Sculpture by Timothy Schmalz

When I Was Sick, also known as When I Was Sick You Visited Me, is a bronze sculpture by Timothy Schmalz that depicts an infirmed Jesus suffering from sickness. The sculpture is 21 by 71 by 32 inch.

The sculpture is part of the Matthew 25 Series by Schmalz. The series of 5 sculptures depicts the Bible passage of Matthew 25:31-46. These sculptures include: "When I was Naked", "When I was a Stranger", "When I was Hungry, Thirsty", "When I was Sick", and "When I was in Prison".

==History==
When I Was Sick was designed by Canadian sculptor Timothy Schmalz. The original sculpture was installed in 2016 at Ospedale di Santo Spirito in Sassia in Rome. Additional replicas of the statue by Schmalz have been placed in various locations across North America, with the first copy being installed at St. Joseph's Health Centre in Hamilton, Ontario.

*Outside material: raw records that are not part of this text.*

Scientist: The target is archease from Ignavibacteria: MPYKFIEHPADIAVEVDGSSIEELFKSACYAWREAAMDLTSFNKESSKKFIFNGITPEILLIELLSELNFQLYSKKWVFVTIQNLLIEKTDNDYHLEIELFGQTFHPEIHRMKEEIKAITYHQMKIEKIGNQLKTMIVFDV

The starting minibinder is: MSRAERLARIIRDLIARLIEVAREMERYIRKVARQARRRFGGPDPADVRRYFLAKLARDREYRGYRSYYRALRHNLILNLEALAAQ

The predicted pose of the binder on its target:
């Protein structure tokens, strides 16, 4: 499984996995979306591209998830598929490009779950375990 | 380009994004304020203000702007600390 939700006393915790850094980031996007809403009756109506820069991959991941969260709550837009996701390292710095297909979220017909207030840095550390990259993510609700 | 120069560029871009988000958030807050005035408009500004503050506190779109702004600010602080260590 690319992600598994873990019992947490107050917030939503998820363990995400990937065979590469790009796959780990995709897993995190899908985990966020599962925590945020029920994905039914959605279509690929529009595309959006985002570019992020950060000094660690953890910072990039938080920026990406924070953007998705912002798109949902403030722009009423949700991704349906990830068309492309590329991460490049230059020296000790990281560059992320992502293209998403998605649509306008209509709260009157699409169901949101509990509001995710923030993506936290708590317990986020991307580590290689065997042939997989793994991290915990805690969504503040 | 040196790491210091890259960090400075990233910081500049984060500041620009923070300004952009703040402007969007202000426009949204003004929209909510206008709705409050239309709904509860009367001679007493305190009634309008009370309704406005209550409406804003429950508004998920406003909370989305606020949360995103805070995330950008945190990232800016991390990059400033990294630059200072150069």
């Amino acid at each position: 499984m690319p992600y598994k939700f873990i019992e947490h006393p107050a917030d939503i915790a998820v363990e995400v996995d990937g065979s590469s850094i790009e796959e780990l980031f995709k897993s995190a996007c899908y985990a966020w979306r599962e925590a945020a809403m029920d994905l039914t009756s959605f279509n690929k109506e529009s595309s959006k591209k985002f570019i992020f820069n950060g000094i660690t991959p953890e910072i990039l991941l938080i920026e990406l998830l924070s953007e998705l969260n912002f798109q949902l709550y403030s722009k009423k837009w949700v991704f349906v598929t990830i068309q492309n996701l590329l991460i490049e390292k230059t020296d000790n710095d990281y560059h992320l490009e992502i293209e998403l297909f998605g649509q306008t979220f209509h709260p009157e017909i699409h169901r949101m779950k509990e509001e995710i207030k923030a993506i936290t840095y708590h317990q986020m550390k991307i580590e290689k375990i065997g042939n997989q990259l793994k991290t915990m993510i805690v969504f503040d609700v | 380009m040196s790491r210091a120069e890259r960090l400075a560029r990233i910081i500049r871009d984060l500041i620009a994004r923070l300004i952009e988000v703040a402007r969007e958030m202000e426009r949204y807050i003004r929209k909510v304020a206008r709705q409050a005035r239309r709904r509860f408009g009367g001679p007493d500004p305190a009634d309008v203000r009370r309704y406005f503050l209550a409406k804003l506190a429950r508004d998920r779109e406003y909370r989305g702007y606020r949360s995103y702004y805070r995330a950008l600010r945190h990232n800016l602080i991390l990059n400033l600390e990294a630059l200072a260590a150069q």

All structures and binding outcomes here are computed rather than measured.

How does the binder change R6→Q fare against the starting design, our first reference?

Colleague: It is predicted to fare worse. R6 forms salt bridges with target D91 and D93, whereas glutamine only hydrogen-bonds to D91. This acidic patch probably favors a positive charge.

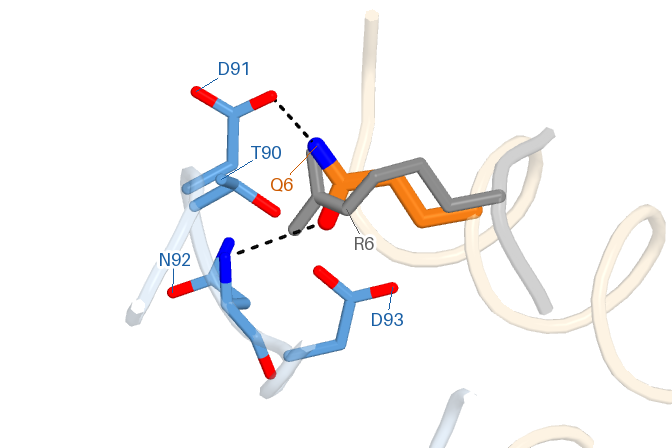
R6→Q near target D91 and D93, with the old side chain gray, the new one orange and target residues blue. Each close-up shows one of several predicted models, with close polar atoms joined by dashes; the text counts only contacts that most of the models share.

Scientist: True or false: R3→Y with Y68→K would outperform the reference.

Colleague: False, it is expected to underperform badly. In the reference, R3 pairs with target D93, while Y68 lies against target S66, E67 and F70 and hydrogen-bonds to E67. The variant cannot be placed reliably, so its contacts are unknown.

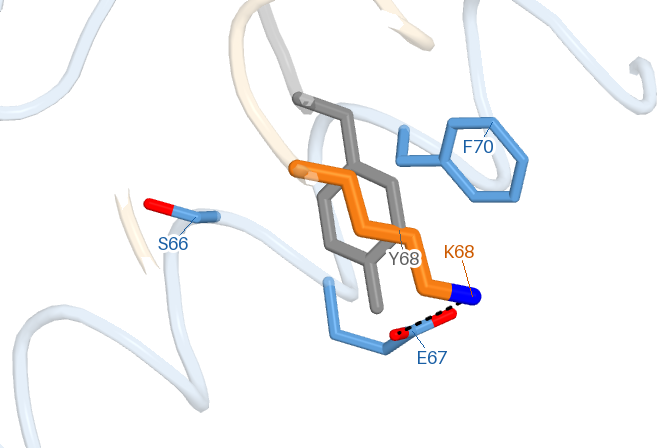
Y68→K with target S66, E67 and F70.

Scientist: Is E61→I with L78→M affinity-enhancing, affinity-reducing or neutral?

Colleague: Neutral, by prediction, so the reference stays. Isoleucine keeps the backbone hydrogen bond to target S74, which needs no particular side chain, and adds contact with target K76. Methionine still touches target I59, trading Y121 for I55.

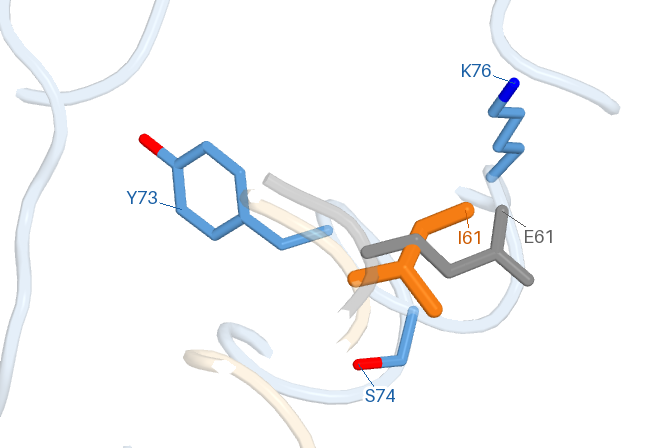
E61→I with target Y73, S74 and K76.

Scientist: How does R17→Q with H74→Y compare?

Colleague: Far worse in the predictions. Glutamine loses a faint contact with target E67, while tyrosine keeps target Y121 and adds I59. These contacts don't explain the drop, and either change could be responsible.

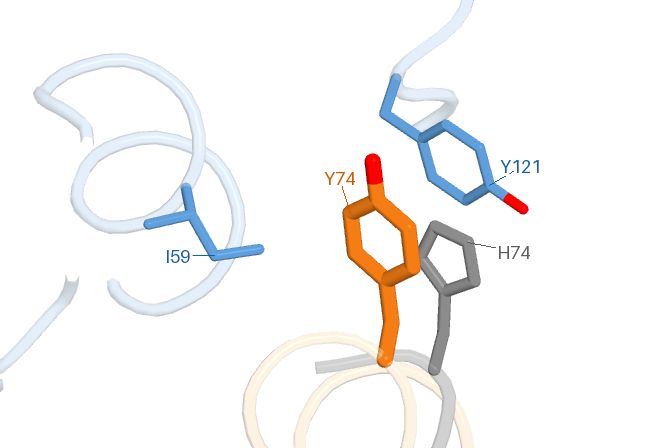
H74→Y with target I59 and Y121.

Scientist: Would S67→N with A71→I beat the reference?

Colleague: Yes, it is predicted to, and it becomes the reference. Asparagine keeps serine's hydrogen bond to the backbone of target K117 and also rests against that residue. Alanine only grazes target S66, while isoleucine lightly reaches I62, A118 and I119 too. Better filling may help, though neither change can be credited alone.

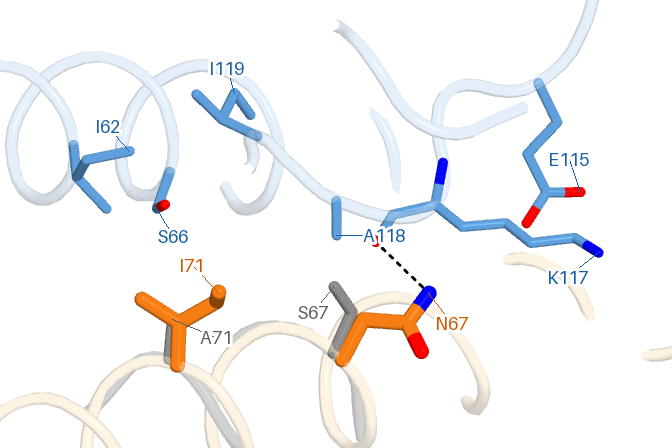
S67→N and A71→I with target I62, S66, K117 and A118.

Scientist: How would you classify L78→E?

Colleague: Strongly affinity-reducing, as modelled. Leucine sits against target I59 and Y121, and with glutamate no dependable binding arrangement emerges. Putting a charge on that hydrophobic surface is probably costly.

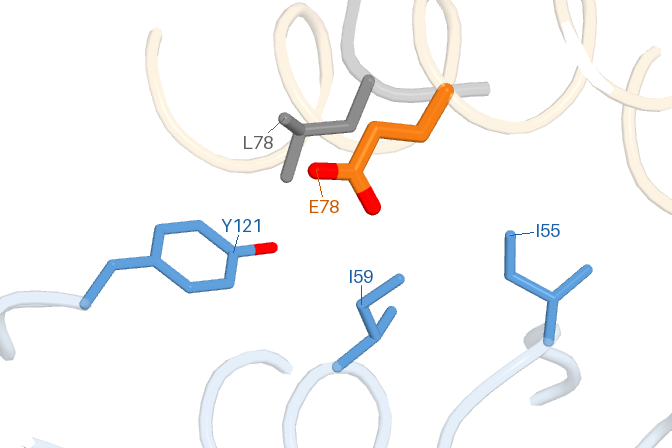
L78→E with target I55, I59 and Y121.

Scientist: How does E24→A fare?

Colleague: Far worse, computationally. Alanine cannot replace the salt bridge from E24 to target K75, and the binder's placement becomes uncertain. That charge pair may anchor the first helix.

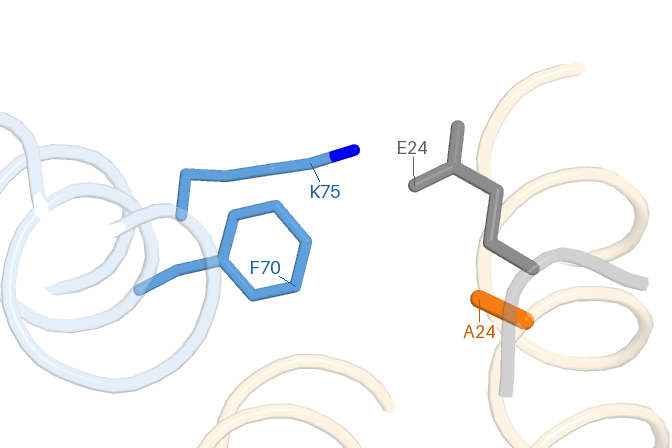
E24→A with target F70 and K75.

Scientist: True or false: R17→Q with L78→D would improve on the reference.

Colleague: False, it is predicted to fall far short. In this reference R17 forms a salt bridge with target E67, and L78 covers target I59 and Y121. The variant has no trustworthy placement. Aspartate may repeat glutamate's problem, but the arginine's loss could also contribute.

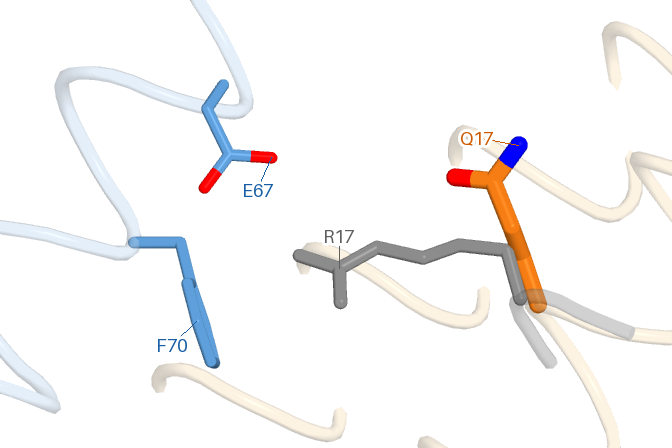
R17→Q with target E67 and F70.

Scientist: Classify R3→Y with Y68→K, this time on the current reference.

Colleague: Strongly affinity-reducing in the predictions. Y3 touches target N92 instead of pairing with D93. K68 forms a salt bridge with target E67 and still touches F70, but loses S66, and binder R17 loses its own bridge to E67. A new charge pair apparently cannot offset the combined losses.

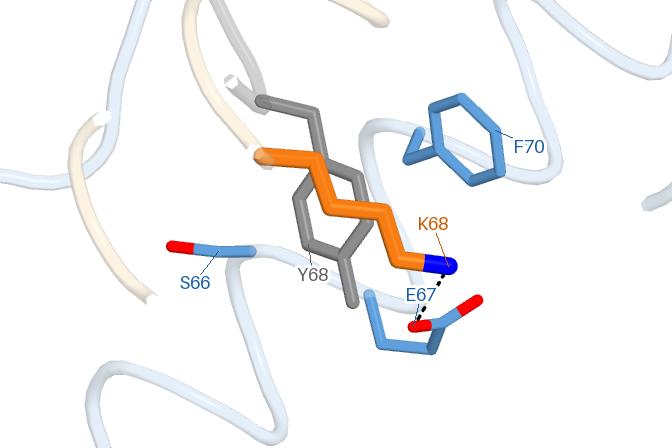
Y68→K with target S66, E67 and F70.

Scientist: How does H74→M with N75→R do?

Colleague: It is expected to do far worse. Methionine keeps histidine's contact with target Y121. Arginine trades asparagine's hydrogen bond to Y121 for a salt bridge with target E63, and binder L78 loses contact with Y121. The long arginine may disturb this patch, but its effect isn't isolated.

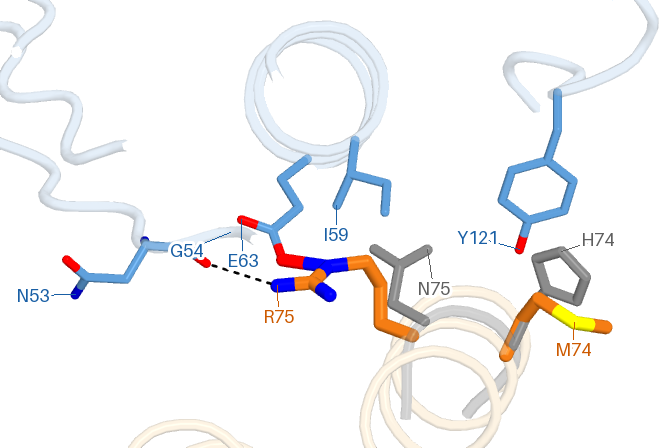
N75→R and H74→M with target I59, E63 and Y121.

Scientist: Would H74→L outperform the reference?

Other copies of When I Was Sick were installed in Cleveland, Youngstown, Ohio, and Toronto.
The copy in Cleveland was acquired by the Community West Foundation and was installed at the Cleveland Clinic Lutheran Hospital in 2021.
The Youngstown copy was unveiled at Mercy Health's St. Elizabeth Hospital in 2022, as a part of a larger memorial dedicated to COVID-19 pandemic victims and health care teams that cared for them. The Toronto copy was installed in 2023 outside the Church of the Redeemer.